### REQUIREMENT
Please, from the entries below, transcribe exactly the lines that begin at the line with "## Glu14→Pro, Glu27→Asn and Glu53→Lys" and end at the line with "Q: Binder Gln38", without the pictures.

[Start of Attachment]

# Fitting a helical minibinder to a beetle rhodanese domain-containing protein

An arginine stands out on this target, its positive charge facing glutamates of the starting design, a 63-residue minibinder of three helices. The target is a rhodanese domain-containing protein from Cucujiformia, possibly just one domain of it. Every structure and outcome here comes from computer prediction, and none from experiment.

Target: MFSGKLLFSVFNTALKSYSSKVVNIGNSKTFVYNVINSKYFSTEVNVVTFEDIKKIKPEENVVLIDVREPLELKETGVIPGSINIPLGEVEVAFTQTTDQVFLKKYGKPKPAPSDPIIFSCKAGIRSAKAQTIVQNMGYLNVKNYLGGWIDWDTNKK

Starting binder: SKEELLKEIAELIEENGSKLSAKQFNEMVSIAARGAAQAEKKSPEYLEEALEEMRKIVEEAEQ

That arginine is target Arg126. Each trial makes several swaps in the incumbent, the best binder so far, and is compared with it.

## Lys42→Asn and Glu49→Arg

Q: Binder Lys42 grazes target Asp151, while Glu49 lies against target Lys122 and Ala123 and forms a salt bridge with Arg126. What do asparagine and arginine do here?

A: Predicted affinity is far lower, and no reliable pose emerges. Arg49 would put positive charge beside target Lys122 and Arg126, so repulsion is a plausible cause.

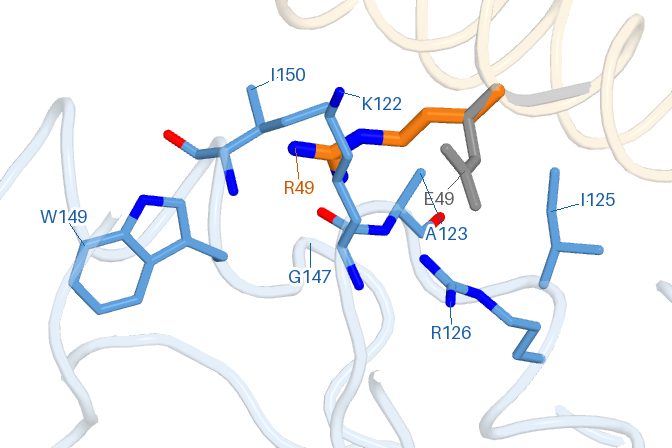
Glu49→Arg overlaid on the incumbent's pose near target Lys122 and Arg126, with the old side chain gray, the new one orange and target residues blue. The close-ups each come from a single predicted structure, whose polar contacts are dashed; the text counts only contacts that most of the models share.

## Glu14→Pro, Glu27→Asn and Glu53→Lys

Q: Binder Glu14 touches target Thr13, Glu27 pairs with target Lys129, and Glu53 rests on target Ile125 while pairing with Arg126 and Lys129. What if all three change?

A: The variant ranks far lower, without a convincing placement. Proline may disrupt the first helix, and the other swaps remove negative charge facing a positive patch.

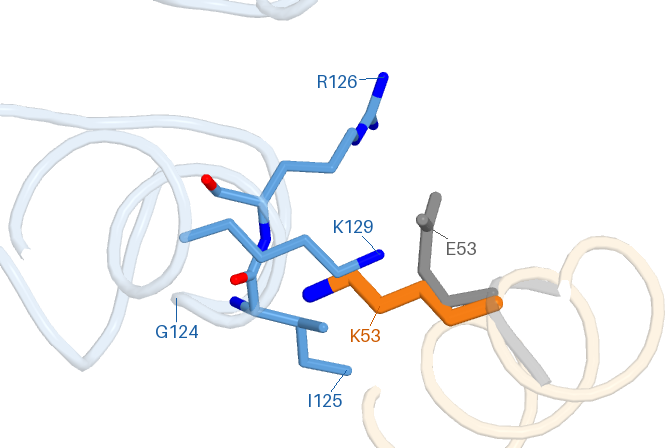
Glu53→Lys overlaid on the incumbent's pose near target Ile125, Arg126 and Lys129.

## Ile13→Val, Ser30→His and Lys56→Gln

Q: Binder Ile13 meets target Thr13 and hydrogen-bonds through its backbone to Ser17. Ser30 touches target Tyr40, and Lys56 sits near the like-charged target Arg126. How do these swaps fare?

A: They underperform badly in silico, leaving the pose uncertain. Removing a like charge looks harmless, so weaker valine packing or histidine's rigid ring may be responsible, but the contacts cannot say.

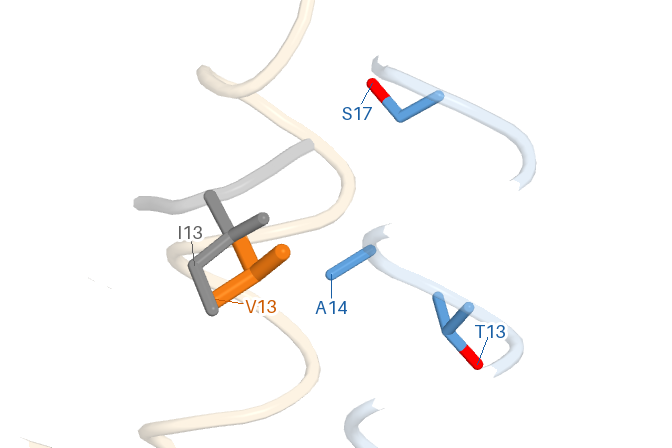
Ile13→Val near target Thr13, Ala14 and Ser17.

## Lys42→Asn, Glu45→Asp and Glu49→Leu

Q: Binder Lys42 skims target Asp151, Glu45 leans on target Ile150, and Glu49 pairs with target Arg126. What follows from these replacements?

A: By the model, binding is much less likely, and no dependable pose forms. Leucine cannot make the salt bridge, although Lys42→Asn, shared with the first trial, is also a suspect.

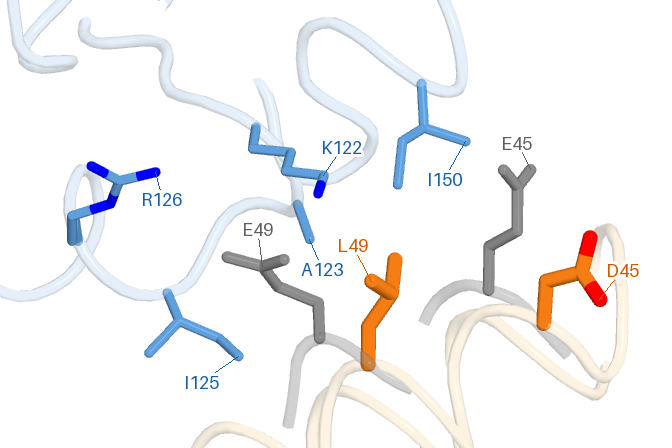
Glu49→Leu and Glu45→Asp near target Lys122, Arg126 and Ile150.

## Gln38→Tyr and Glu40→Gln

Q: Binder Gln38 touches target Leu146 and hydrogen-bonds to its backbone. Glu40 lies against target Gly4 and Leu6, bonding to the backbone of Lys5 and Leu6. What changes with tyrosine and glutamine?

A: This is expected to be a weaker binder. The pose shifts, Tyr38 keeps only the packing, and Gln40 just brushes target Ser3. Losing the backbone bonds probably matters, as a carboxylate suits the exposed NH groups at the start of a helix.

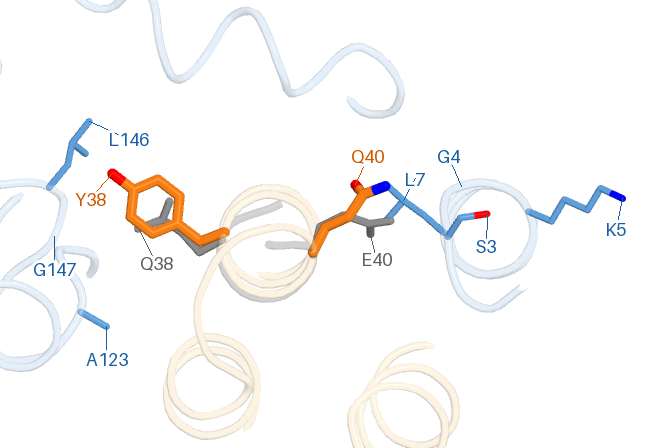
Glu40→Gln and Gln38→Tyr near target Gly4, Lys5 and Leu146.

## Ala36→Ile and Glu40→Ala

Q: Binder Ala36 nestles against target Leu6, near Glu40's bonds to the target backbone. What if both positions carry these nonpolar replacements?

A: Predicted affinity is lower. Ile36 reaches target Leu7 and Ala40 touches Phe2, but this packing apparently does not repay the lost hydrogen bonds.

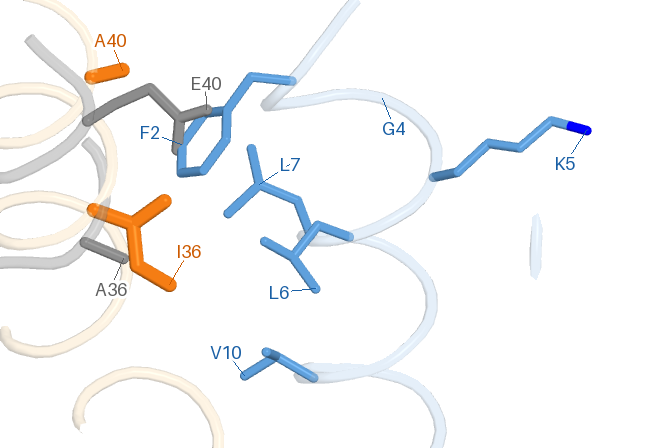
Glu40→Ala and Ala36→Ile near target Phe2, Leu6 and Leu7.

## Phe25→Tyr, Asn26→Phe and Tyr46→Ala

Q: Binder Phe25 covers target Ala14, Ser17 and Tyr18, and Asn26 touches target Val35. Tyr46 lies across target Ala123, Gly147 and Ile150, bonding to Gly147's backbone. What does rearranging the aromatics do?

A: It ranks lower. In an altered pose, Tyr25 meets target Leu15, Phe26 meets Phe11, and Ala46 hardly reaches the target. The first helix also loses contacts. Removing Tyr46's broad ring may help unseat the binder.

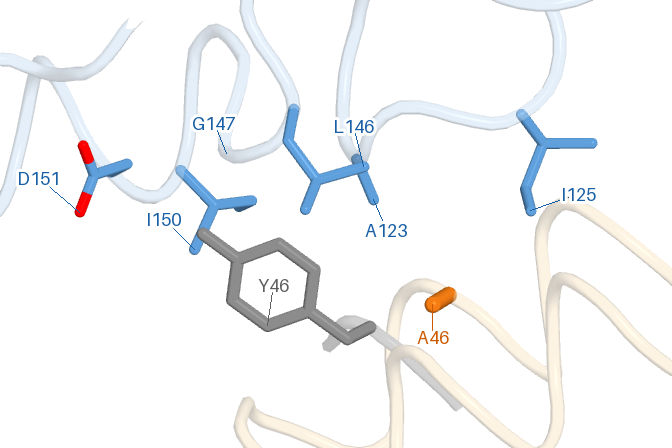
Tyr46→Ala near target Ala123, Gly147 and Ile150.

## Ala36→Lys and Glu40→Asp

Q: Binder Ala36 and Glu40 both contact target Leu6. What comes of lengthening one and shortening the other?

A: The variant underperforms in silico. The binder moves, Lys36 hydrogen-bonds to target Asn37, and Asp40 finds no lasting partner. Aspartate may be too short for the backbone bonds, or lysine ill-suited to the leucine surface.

[End of Attachment]

### TASK RESULT
## Glu14→Pro, Glu27→Asn and Glu53→Lys

Q: Binder Glu14 touches target Thr13, Glu27 pairs with target Lys129, and Glu53 rests on target Ile125 while pairing with Arg126 and Lys129. What if all three change?

A: The variant ranks far lower, without a convincing placement. Proline may disrupt the first helix, and the other swaps remove negative charge facing a positive patch.

Glu53→Lys overlaid on the incumbent's pose near target Ile125, Arg126 and Lys129.

## Ile13→Val, Ser30→His and Lys56→Gln

Q: Binder Ile13 meets target Thr13 and hydrogen-bonds through its backbone to Ser17. Ser30 touches target Tyr40, and Lys56 sits near the like-charged target Arg126. How do these swaps fare?

A: They underperform badly in silico, leaving the pose uncertain. Removing a like charge looks harmless, so weaker valine packing or histidine's rigid ring may be responsible, but the contacts cannot say.

Ile13→Val near target Thr13, Ala14 and Ser17.

## Lys42→Asn, Glu45→Asp and Glu49→Leu

Q: Binder Lys42 skims target Asp151, Glu45 leans on target Ile150, and Glu49 pairs with target Arg126. What follows from these replacements?

A: By the model, binding is much less likely, and no dependable pose forms. Leucine cannot make the salt bridge, although Lys42→Asn, shared with the first trial, is also a suspect.

Glu49→Leu and Glu45→Asp near target Lys122, Arg126 and Ile150.

## Gln38→Tyr and Glu40→Gln

Q: Binder Gln38 touches target Leu146 and hydrogen-bonds to its backbone. Glu40 lies against target Gly4 and Leu6, bonding to the backbone of Lys5 and Leu6. What changes with tyrosine and glutamine?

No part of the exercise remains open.